• **TASK PROMPT**:
A line below contains "This is the", and a later one contains "structure tokens, strides". Repeat both, with every line between them, exactly.

Source records:
☆ ☆ ☆ ☆ ☆ ☆ ☆

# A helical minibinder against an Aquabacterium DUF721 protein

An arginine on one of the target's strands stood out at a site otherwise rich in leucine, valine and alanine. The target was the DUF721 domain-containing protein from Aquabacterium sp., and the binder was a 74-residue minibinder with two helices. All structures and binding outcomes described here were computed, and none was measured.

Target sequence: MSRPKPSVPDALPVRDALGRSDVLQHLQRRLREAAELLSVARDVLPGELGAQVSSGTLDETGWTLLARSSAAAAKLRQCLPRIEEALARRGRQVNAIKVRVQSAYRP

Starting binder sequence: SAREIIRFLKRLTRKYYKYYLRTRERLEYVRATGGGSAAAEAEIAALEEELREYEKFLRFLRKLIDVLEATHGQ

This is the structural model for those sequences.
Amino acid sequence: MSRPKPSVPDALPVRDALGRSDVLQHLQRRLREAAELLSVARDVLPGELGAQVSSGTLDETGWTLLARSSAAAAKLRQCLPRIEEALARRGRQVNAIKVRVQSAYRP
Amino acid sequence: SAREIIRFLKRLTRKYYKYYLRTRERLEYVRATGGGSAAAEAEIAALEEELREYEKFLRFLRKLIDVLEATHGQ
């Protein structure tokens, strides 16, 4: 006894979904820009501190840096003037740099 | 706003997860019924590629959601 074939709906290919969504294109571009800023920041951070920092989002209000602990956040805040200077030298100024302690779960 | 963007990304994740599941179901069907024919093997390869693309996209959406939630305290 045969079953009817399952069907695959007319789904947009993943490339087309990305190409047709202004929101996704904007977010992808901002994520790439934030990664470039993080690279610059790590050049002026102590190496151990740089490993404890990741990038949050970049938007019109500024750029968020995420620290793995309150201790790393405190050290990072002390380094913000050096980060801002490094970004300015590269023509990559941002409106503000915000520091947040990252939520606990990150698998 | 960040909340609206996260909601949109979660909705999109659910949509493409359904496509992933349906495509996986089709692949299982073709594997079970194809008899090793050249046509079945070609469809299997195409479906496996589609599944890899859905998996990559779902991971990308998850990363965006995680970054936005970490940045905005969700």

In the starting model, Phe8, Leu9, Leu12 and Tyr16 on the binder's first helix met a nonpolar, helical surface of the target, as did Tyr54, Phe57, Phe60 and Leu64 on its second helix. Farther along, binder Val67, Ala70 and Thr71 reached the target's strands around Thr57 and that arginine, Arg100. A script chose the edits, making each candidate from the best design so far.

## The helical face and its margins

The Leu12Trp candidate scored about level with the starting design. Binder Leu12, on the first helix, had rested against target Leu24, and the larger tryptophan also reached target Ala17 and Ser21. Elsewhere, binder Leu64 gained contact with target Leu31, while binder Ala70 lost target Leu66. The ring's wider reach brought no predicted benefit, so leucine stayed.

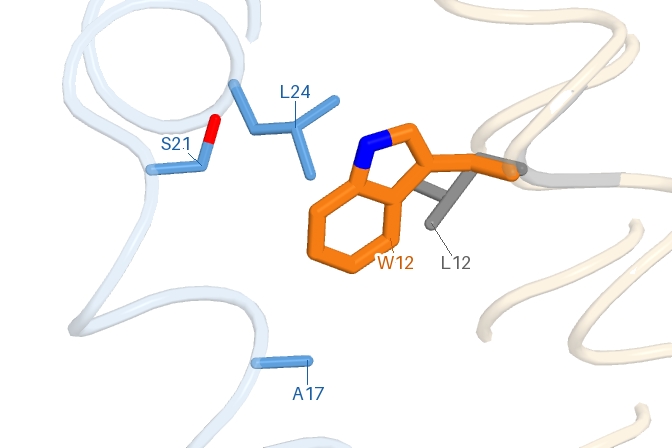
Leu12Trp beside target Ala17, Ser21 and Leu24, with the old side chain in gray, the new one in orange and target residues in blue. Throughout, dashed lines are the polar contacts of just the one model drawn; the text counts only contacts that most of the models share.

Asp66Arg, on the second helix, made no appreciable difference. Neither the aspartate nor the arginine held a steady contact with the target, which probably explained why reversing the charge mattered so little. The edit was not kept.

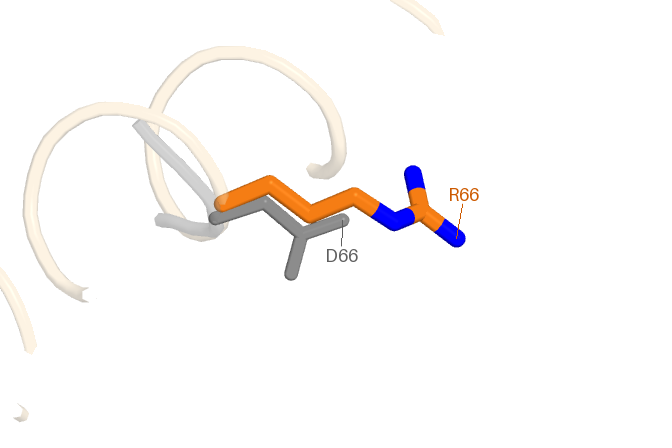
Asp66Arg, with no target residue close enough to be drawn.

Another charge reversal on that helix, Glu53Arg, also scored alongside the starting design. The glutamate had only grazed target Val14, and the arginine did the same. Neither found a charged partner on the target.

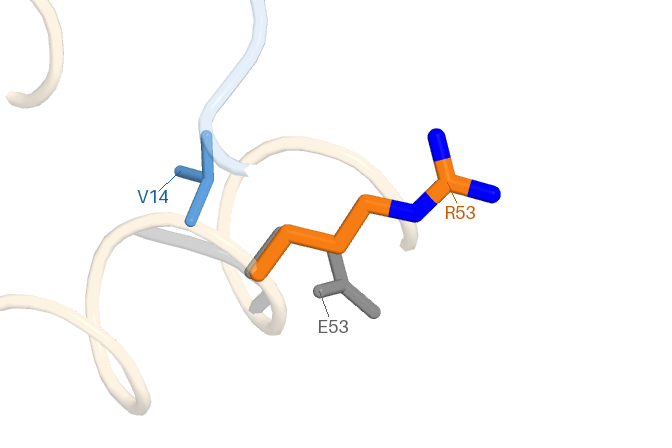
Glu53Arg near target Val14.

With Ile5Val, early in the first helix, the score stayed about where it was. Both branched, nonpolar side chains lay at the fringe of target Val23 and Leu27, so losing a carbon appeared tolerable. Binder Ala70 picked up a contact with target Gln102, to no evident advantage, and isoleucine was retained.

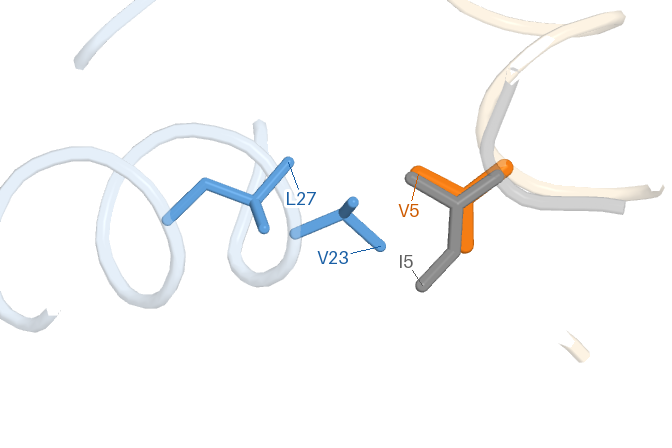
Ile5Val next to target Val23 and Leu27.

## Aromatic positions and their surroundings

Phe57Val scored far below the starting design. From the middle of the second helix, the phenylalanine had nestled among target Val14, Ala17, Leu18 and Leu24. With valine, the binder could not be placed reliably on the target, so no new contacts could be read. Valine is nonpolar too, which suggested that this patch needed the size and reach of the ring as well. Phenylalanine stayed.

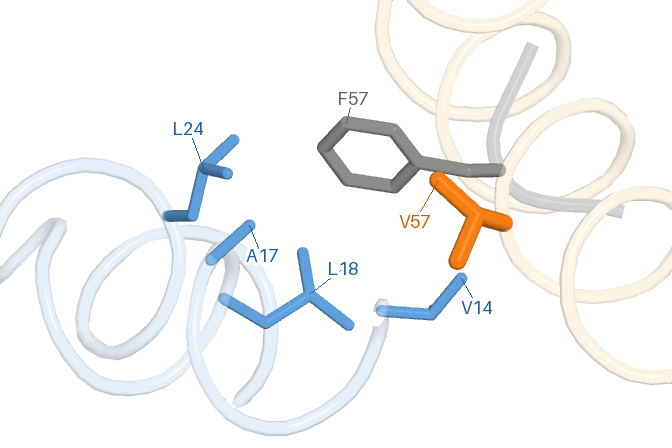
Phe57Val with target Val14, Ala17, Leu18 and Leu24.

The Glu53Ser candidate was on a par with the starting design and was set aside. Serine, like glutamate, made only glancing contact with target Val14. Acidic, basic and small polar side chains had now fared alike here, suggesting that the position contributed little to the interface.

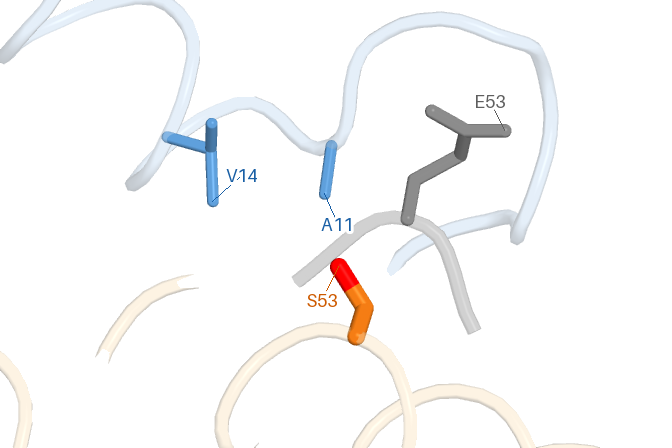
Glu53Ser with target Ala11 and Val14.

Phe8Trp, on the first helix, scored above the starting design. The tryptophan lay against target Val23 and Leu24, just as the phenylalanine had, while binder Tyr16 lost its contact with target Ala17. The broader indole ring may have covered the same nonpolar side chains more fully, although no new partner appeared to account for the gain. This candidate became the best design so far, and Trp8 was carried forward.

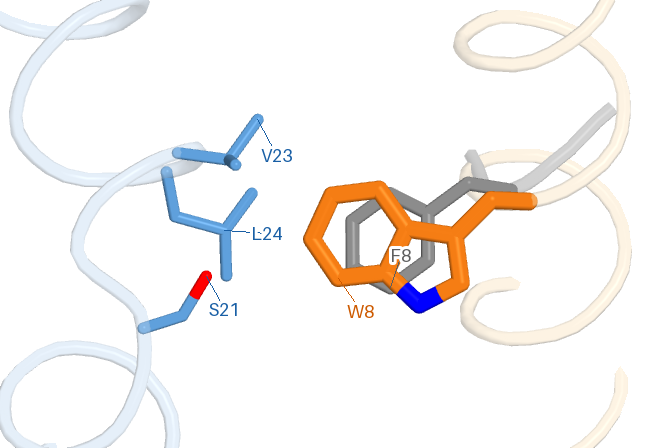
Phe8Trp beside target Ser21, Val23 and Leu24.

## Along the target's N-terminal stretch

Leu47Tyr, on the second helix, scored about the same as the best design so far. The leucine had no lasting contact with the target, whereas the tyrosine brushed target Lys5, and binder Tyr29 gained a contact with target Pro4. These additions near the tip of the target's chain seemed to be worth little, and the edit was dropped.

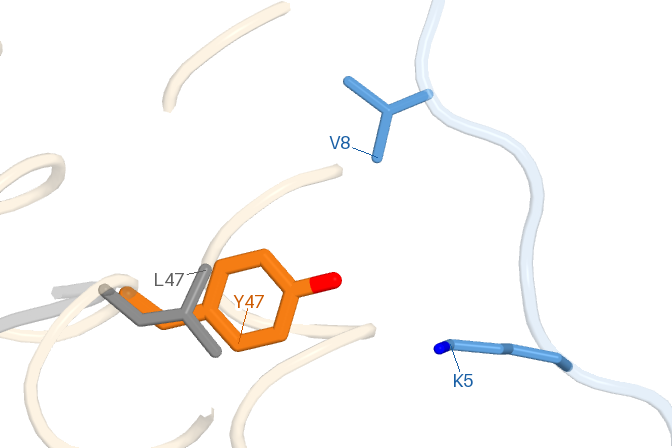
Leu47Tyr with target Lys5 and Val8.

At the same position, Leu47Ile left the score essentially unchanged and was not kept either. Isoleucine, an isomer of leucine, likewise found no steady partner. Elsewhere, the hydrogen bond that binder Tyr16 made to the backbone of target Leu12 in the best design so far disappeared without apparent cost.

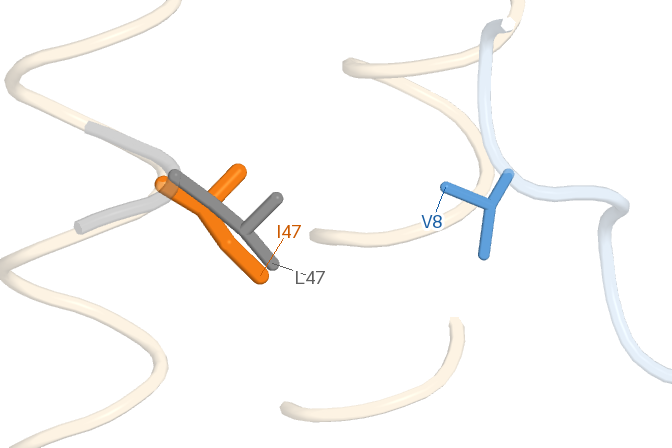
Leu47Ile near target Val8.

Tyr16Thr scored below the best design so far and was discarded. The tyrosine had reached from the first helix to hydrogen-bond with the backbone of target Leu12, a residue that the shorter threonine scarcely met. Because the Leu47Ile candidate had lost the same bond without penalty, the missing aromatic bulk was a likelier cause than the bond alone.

☆ ☆ ☆ ☆ ☆ ☆ ☆

• **WRITTEN ANSWER**:
This is the structural model for those sequences.
Amino acid sequence: MSRPKPSVPDALPVRDALGRSDVLQHLQRRLREAAELLSVARDVLPGELGAQVSSGTLDETGWTLLARSSAAAAKLRQCLPRIEEALARRGRQVNAIKVRVQSAYRP
Amino acid sequence: SAREIIRFLKRLTRKYYKYYLRTRERLEYVRATGGGSAAAEAEIAALEEELREYEKFLRFLRKLIDVLEATHGQ
């Protein structure tokens, strides 16, 4: 006894979904820009501190840096003037740099 | 706003997860019924590629959601 074939709906290919969504294109571009800023920041951070920092989002209000602990956040805040200077030298100024302690779960 | 963007990304994740599941179901069907024919093997390869693309996209959406939630305290 045969079953009817399952069907695959007319789904947009993943490339087309990305190409047709202004929101996704904007977010992808901002994520790439934030990664470039993080690279610059790590050049002026102590190496151990740089490993404890990741990038949050970049938007019109500024750029968020995420620290793995309150201790790393405190050290990072002390380094913000050096980060801002490094970004300015590269023509990559941002409106503000915000520091947040990252939520606990990150698998 | 960040909340609206996260909601949109979660909705999109659910949509493409359904496509992933349906495509996986089709692949299982073709594997079970194809008899090793050249046509079945070609469809299997195409479906496996589609599944890899859905998996990559779902991971990308998850990363965006995680970054936005970490940045905005969700």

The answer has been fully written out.